這樣合肥必然要交給國民黨軍隊,暫時還不能交給**軍隊,那樣他們還是守不住。
重要的是,翟勤的家人還在成都,他也不敢亂動,暫時隻能這麼辦。很久沒有接到信,也不知道林紫雨怎麼樣了。孩子快出生了吧?那可是自己的孩子。翟勤卻連麵都見不上,還得擔心他們的安全。
杜會這人有頭腦,有心計,考慮問題不衝動,又能權衡利弊,是去合肥最佳人選,所以才這樣安排。
聽到他的話說道:“確實,我們無力擴大部隊,也守不住太多的地方。我會向國民政府要求派指定的人來,但蔣委員長也不聽我的,能派誰來我也不知道,所以你要搞好關係穩定合肥。”
“是的師長,隻要我杜會在,合肥永遠是獨立師的。”杜會明白了翟勤的意思,立即保證說道。
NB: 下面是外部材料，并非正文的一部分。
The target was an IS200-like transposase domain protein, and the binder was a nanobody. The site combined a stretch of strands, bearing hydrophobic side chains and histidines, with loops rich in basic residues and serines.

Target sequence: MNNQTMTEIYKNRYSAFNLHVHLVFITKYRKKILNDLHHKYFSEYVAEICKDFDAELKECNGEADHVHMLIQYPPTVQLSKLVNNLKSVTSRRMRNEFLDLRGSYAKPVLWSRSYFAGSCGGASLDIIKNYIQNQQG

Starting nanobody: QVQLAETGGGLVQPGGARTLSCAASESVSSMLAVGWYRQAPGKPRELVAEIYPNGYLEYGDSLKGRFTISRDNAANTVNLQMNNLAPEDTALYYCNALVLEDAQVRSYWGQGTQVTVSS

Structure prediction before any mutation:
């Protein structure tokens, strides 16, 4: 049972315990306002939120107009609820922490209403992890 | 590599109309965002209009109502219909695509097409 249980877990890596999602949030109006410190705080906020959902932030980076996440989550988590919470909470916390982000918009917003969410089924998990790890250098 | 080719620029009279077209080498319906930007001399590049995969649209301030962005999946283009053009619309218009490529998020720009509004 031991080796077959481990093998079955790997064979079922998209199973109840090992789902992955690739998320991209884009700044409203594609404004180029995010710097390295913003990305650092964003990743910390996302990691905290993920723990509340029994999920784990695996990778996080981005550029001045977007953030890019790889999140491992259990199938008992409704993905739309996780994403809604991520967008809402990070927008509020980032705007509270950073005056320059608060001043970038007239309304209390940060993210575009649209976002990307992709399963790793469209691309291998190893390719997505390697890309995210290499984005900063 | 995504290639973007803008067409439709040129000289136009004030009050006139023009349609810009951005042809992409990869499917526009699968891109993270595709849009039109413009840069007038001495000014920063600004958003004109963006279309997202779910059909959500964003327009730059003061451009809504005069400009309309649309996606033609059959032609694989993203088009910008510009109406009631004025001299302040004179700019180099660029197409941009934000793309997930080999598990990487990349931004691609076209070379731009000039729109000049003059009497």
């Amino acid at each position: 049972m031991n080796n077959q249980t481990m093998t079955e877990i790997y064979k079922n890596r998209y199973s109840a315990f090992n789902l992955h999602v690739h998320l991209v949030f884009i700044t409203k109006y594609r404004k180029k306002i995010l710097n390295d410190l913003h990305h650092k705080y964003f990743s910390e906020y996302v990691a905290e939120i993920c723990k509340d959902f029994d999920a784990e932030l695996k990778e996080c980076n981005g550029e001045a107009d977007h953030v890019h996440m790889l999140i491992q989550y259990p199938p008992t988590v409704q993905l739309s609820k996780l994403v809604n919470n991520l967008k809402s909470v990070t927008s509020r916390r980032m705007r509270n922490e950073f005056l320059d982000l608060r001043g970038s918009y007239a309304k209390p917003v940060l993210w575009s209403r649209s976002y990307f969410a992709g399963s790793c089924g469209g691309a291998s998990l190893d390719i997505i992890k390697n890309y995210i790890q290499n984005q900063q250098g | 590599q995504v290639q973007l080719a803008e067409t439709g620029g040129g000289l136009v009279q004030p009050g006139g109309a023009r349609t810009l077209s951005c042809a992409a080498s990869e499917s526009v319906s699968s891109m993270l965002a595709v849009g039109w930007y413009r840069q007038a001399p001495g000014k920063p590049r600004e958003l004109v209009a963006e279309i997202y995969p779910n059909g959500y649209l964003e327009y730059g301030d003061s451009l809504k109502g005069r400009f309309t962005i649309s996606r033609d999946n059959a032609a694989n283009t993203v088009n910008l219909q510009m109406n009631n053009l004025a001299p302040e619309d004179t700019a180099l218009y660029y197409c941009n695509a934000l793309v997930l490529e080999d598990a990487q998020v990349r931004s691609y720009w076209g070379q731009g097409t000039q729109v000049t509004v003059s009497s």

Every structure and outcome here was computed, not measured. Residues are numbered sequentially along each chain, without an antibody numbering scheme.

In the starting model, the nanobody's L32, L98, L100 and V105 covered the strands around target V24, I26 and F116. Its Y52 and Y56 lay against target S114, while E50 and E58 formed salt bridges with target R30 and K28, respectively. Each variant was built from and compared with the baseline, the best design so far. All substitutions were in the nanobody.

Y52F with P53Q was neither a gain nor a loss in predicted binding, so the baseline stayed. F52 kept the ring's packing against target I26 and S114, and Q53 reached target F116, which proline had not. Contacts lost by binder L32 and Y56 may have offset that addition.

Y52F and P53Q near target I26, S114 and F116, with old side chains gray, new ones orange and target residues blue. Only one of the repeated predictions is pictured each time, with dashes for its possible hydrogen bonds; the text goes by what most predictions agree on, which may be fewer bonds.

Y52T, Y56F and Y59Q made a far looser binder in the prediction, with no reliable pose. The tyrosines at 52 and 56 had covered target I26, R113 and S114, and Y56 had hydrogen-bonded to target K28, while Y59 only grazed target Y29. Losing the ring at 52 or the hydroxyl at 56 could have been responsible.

翟勤知道他誤會了自己的意思,也不想解釋。這樣認為也好,翟勤不想當軍閥,並不代表他能看慣國民黨的**。自己一開始打算把獨立師的中心移到合肥,但是想來想去槍打出頭鳥。如果自己進入合肥恐怕真的說不清了,也會失去人心。
翟勤不懂政治,但是現實逼他不得不去考慮,現實情況讓他不斷在曆史中尋找可以借鑒例子。想了很長時間,他想起當初劉邦和項羽的約定,誰進關誰占領鹹陽,誰為漢中王。
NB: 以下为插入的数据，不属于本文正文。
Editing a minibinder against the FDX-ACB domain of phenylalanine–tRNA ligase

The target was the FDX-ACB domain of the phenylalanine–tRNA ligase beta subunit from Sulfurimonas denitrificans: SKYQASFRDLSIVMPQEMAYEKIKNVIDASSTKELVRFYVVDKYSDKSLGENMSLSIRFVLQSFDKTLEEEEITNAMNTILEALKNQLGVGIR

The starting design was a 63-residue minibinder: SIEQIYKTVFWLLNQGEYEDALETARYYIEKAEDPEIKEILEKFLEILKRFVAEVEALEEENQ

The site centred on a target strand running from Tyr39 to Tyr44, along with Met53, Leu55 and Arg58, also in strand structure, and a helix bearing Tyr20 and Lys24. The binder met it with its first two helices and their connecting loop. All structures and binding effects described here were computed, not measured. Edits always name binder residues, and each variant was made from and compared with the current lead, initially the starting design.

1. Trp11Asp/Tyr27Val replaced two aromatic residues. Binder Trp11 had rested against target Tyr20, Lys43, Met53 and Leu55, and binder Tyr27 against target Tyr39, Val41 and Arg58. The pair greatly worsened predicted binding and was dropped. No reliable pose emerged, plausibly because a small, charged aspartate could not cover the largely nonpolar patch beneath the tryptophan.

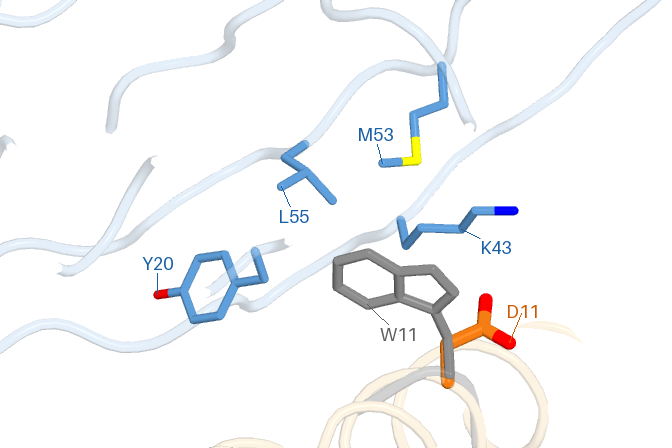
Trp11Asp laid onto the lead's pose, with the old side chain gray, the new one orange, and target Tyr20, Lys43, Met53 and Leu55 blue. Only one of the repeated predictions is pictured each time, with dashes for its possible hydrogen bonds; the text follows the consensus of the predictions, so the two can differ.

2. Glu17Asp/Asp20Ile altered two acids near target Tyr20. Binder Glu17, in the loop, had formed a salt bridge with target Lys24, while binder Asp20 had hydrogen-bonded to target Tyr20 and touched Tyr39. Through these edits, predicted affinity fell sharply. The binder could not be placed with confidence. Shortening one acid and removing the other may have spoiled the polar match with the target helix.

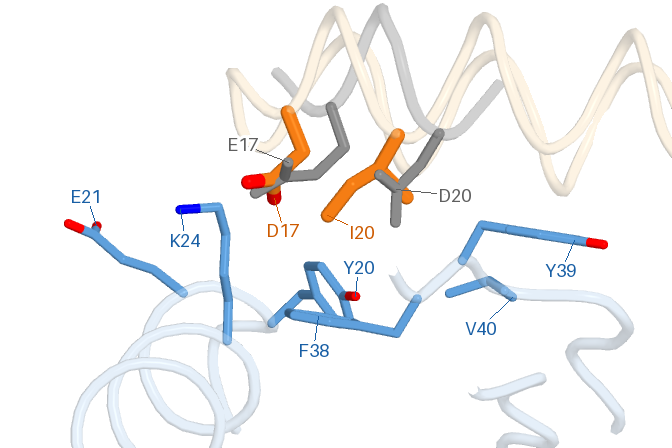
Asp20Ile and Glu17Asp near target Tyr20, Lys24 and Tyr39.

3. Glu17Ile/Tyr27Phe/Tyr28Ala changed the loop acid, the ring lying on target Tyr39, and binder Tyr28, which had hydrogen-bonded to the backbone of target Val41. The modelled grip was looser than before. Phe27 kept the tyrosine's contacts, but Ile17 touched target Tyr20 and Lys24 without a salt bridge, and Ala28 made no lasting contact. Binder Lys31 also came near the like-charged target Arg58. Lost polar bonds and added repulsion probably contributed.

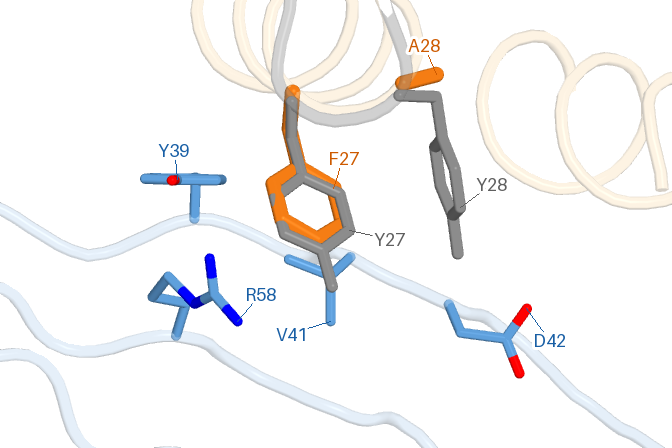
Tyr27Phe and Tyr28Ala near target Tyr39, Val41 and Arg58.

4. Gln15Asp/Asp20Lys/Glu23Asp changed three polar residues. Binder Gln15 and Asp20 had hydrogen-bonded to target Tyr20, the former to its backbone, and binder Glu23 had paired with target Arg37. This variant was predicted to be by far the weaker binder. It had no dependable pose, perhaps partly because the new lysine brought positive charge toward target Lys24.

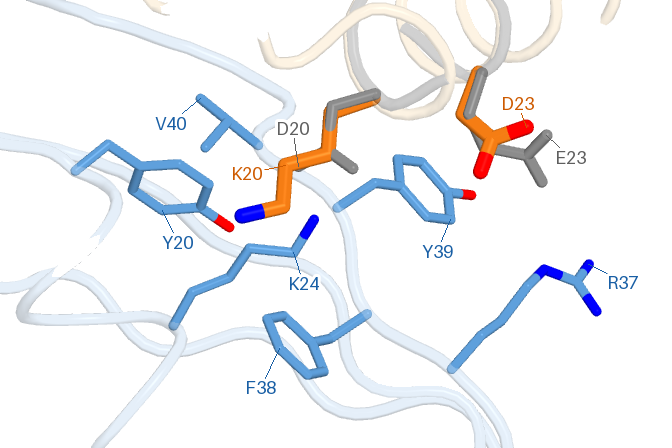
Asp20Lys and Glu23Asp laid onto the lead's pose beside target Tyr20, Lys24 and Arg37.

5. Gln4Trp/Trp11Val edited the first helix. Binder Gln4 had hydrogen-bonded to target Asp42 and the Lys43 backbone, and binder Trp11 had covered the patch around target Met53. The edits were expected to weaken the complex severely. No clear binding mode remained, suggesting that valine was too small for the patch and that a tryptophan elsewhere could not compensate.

可劉邦進去了,但他沒有稱王,而是把鹹陽讓給了項羽,封存庫府約法三章。雖然這時候和那時不一樣,蔣介石也不是項羽,但大義名分和道義上自己要站住腳。
本來就名聲不好,原來可以不在乎,但這一次日本鬼子的陰謀,大別山的動亂,各級軍官的懷疑,讓翟勤不得不加以考慮,名聲的重要性。
軍事上可以流氓手段,政治上更可以流氓,但政治上更多的是偽君子,暗地裏流氓,不像軍事上可以赤裸裸的公開用流氓手段。